=== Exercise requirements ===
Scan the records for the word "poorly". Copy each line that includes it.

=== Dataset content ===
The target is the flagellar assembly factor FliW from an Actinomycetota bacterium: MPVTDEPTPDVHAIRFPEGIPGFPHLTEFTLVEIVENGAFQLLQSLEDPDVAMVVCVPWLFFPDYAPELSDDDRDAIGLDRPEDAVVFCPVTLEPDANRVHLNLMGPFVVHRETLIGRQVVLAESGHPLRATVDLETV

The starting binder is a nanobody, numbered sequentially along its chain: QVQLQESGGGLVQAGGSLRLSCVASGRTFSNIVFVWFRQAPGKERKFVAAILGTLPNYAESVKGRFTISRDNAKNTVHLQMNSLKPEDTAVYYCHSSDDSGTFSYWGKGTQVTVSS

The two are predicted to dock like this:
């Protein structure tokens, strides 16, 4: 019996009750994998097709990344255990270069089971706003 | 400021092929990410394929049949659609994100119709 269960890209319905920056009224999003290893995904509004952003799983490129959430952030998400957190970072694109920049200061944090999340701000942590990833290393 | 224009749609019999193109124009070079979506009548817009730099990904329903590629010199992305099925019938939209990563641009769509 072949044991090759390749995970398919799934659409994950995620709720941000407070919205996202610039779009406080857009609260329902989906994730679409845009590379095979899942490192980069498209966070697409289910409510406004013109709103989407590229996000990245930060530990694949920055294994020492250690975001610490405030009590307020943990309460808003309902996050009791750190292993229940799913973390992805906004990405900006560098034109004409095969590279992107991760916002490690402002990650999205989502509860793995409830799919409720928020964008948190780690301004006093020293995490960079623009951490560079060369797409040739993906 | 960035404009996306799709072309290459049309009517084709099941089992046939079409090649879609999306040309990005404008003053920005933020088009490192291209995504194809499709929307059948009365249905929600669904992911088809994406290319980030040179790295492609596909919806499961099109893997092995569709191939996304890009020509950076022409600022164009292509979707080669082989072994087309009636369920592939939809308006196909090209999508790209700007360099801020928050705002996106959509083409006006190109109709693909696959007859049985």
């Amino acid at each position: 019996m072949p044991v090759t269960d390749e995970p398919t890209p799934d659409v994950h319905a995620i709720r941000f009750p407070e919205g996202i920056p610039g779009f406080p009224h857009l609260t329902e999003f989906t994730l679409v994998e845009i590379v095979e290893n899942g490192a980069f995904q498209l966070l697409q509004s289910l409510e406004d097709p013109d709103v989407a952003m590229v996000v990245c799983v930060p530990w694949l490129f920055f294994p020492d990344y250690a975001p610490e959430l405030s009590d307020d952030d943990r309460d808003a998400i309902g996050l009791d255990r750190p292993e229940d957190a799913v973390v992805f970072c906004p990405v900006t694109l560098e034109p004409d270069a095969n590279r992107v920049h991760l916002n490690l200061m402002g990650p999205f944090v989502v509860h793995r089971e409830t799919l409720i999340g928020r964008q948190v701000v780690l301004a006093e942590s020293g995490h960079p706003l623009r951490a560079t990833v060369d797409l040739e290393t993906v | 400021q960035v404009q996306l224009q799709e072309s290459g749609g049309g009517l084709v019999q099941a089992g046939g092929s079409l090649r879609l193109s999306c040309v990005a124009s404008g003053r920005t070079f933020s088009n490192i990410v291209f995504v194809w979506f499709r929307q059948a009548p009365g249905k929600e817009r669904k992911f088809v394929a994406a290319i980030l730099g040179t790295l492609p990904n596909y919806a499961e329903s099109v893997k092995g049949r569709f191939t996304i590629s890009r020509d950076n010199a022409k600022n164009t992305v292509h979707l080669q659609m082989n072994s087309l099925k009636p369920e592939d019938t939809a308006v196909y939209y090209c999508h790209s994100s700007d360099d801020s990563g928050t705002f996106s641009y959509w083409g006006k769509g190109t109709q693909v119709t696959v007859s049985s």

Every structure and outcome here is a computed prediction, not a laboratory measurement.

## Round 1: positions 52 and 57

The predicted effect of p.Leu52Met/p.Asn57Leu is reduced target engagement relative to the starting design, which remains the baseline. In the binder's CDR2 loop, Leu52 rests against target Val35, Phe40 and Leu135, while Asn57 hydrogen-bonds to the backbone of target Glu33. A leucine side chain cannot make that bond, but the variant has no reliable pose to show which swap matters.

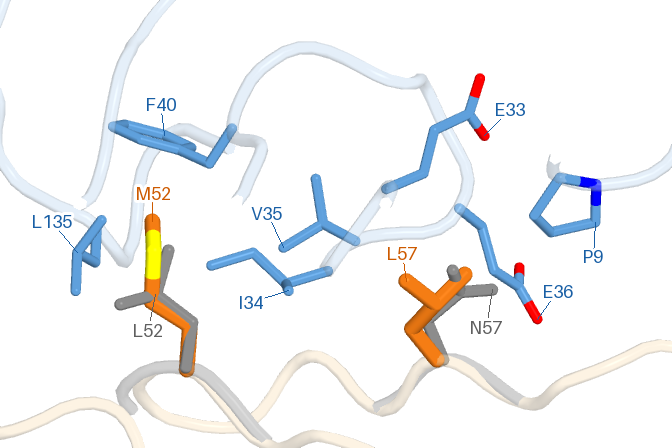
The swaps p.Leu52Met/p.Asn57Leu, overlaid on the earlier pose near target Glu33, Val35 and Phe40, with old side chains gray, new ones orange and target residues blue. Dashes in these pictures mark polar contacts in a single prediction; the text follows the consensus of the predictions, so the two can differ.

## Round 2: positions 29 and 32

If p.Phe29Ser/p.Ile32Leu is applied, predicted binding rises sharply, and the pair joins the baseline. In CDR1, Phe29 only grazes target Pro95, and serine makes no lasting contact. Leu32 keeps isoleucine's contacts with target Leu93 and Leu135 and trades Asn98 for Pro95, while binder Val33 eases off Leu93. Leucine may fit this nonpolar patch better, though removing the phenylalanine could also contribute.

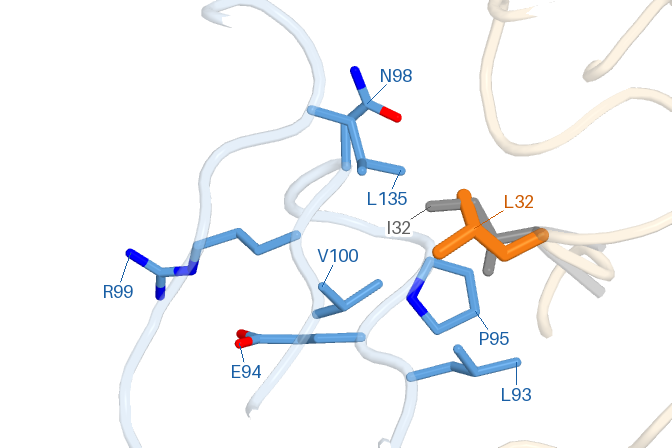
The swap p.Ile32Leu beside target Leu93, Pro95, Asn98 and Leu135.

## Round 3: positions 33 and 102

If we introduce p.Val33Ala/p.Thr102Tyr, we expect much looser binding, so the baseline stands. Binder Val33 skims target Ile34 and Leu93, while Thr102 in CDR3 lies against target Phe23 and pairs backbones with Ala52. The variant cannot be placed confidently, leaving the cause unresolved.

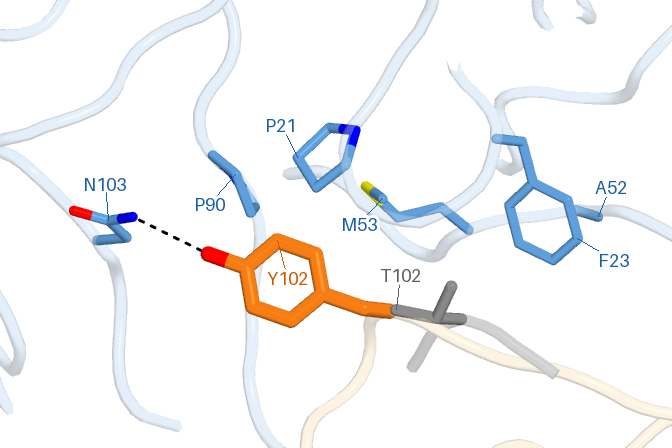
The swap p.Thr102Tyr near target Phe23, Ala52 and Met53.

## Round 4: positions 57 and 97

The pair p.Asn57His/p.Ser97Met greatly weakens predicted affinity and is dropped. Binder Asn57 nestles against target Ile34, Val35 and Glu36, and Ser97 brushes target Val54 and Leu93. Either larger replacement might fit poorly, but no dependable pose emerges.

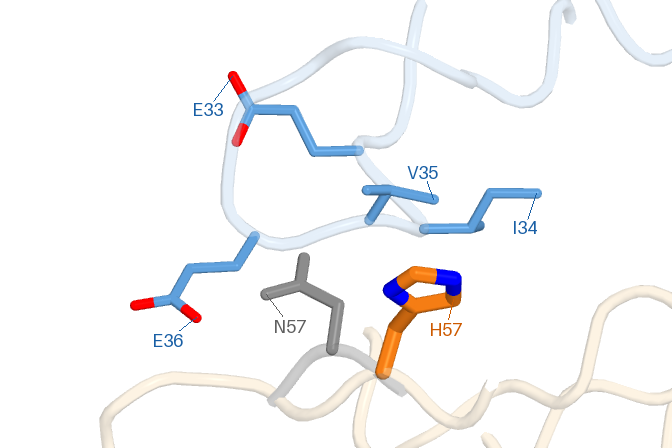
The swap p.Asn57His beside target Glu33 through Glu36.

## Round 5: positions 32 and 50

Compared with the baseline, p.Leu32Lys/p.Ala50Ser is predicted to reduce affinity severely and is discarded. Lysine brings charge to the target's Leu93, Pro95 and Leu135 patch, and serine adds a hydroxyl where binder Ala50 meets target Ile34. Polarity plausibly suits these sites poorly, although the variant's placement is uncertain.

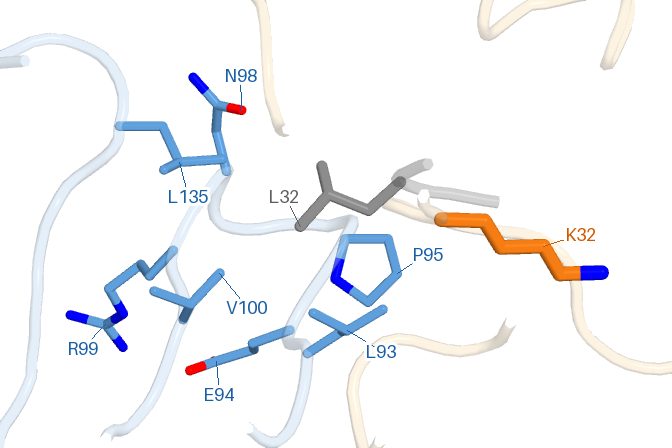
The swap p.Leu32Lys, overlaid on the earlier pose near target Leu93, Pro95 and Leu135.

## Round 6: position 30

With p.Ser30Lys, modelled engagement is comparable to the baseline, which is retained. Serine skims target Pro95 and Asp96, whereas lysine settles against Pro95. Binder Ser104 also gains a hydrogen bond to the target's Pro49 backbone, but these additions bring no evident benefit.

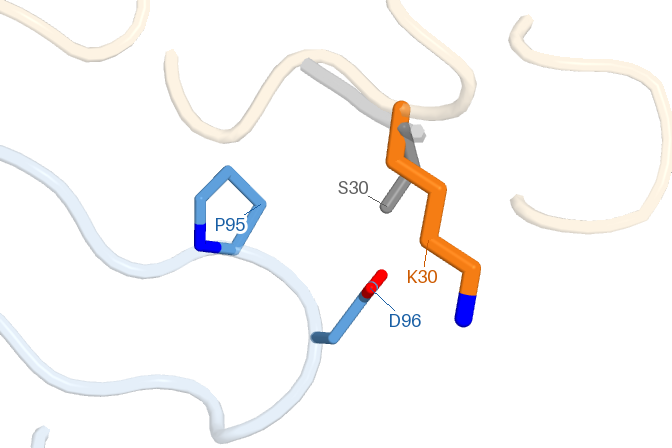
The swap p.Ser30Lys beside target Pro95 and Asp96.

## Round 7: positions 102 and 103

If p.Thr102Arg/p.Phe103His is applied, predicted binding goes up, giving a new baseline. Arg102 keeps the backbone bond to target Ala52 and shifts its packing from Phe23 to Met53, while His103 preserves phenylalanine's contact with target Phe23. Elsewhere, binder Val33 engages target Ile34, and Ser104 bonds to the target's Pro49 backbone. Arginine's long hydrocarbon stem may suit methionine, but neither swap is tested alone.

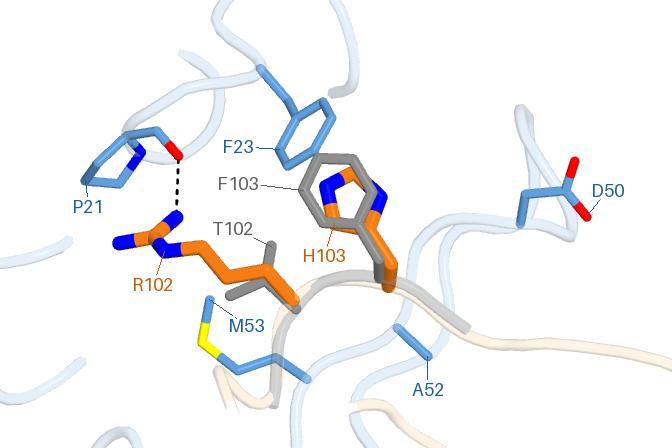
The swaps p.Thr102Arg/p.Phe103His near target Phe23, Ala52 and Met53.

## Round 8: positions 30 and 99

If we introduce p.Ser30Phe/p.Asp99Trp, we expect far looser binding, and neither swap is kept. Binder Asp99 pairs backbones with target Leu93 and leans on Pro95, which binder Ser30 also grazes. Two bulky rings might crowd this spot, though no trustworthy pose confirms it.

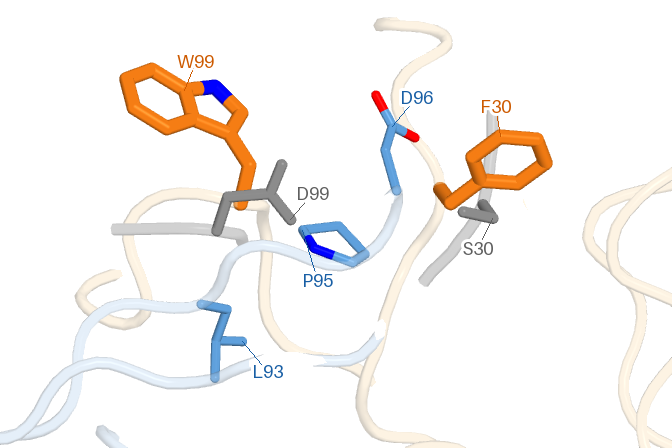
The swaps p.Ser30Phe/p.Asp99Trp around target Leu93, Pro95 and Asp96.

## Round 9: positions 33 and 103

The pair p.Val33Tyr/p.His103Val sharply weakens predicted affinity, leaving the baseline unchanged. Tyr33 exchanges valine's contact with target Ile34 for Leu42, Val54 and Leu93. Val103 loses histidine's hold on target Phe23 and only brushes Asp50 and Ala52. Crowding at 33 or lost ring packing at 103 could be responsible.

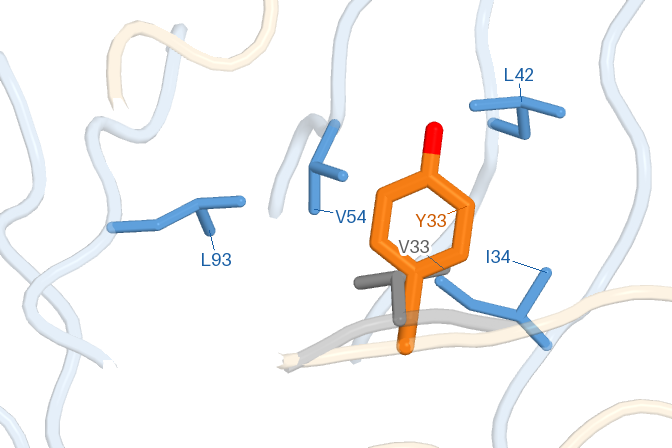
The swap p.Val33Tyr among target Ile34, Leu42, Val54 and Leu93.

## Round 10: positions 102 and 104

=== Result of the task ===
The pair p.Asn57His/p.Ser97Met greatly weakens predicted affinity and is dropped. Binder Asn57 nestles against target Ile34, Val35 and Glu36, and Ser97 brushes target Val54 and Leu93. Either larger replacement might fit poorly, but no dependable pose emerges.
Compared with the baseline, p.Leu32Lys/p.Ala50Ser is predicted to reduce affinity severely and is discarded. Lysine brings charge to the target's Leu93, Pro95 and Leu135 patch, and serine adds a hydroxyl where binder Ala50 meets target Ile34. Polarity plausibly suits these sites poorly, although the variant's placement is uncertain.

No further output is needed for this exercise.